Теперь он думал о Вере и сыне не как о людях, с которыми когда-то соприкоснулся и которых должен бы уже забыть, он думал о них с такой достоверностью, настолько отчетливо видел их перед собой – мысленно, что едва сдерживался, чтобы не заговорить с ними. Ему захотелось немедленно вернуть Веру и сына в свою жизнь. Он не заметил, как немыслимое желание захватило его. Он решил сначала связаться с отцом, затем с Континентом и напрямую узнать о жизни близких людей, более не скрываясь, не опасаясь, что кто-то чужой проникнет в его тайну. Эти игры были ему безразличны. Он включил коммуникатор, набрал код отца и услышал бодрый голос.

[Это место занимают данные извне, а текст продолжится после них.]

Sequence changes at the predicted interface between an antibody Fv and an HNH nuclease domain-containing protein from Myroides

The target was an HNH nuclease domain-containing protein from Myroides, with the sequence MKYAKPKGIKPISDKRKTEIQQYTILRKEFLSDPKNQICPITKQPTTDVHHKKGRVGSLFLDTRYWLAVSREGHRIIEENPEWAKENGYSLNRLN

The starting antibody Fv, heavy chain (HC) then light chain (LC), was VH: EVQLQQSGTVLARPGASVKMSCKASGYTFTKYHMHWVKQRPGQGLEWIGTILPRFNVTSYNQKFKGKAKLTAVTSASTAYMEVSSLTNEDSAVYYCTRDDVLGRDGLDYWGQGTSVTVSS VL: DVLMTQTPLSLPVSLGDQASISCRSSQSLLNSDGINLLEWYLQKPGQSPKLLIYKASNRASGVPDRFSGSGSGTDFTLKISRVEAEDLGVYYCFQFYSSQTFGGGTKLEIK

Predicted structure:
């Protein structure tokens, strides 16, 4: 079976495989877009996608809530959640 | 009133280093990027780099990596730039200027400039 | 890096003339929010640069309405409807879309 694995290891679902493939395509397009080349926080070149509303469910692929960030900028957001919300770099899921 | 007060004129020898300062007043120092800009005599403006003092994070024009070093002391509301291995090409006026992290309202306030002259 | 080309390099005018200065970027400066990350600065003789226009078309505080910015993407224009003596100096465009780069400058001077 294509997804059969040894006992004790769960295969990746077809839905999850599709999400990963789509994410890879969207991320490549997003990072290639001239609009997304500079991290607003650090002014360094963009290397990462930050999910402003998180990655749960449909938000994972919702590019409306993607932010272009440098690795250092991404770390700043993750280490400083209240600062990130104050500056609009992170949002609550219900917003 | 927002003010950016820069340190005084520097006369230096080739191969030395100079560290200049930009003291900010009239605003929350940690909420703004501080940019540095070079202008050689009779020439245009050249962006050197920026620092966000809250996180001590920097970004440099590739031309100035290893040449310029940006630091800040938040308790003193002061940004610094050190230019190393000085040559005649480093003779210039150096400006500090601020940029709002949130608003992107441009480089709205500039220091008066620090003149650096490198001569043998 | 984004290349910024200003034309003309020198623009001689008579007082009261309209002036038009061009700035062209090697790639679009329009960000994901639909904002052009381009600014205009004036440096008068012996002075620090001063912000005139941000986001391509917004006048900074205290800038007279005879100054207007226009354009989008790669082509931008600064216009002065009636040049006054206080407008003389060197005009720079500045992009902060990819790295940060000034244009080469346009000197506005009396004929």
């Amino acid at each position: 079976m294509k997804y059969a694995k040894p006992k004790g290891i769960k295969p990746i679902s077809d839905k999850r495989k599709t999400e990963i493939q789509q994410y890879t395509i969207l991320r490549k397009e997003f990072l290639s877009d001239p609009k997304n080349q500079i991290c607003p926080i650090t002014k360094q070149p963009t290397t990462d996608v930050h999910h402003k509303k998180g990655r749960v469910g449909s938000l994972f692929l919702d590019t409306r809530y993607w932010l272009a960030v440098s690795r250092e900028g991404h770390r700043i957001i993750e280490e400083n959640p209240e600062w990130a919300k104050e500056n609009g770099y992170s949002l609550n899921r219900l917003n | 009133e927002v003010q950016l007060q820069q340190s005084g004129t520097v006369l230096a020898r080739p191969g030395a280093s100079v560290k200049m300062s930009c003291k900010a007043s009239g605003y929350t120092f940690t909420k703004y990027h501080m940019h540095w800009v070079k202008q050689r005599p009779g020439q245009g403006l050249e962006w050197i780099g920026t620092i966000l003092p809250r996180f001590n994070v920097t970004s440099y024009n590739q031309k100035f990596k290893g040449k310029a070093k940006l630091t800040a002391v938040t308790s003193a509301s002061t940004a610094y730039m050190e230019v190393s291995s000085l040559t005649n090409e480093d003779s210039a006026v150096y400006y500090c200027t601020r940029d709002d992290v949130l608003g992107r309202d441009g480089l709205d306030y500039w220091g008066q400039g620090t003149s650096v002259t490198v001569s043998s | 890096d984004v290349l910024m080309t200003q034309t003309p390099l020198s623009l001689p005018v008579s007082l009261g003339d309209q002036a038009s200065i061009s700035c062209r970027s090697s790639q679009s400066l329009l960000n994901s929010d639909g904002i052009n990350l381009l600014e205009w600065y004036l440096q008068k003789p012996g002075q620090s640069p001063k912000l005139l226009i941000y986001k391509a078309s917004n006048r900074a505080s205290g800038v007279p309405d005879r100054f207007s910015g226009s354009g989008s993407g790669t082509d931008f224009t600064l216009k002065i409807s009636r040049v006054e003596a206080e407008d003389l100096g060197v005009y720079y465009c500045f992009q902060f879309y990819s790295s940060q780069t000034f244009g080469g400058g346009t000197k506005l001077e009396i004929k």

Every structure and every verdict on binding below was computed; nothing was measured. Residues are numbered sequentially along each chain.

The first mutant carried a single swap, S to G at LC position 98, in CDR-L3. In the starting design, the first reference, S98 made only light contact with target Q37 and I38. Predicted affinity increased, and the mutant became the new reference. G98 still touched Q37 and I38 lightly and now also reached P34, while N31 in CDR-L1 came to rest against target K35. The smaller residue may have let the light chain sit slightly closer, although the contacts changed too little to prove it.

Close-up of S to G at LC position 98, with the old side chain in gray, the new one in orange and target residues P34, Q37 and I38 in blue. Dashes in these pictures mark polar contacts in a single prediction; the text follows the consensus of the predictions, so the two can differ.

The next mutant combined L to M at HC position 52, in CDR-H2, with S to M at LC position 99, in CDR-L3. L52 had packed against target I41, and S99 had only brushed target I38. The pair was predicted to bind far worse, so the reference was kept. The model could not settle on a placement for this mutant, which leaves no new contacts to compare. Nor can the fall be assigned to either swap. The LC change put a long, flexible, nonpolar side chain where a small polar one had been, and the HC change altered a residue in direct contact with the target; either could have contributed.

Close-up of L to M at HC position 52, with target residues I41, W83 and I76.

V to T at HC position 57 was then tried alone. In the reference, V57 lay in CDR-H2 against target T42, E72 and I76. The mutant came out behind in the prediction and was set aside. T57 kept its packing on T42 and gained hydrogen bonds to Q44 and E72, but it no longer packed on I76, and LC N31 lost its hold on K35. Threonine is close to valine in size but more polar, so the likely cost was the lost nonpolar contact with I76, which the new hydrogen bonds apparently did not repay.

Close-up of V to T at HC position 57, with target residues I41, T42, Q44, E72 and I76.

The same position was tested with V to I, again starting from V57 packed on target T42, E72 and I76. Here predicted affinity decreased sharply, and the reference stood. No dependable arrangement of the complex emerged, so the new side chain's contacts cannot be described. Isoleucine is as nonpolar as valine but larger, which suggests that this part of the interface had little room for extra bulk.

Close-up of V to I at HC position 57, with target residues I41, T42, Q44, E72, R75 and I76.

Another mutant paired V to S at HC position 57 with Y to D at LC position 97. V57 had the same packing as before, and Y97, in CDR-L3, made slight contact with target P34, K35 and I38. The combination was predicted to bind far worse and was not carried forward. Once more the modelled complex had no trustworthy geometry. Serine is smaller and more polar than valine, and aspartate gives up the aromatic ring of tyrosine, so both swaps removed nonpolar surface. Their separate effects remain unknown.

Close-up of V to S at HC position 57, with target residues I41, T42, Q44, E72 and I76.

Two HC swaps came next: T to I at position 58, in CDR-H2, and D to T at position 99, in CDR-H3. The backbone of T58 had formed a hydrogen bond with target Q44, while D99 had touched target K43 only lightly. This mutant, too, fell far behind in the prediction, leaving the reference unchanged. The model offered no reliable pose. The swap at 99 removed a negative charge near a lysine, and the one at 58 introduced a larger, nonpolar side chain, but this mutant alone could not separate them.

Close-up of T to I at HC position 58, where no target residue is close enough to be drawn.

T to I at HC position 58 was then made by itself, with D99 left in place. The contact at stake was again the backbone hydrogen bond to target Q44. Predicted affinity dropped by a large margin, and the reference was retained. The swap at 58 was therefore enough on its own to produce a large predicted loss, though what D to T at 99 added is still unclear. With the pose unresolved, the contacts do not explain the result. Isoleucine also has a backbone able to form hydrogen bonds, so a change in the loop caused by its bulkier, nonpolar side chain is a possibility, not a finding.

– Привет, привет, господин Владетель, рад слышать, а уж о том, чтобы видеть, и не мечтаю, недоступный ты наш. – Следом знакомый смешок превосходства и спокойной совести, неизменно раздражавший его. – Вот думаю, какое невероятное событие должно было стрястись, чтобы ты наконец вспомнил о старике-отце? Шутка ли, миновало двадцать весен… Я вижу тебя только на портретах и приветствую верноподданно. Положено – по Закону.

Я вижу тебя только… на портретах и приветствую верноподданно. Положено – по Закону.

«Этот человек никогда не перестанет шутить, – подумал Владетель неприязненно. – Он, пожалуй, дошутится у меня…»

– Отец, – неуверенно выговорил он слово, которое когда-то давно заставил себя забыть, – я хочу знать, как живет… Адам, мой сын. Где он теперь, что с ним? Я о нем ничего не знаю.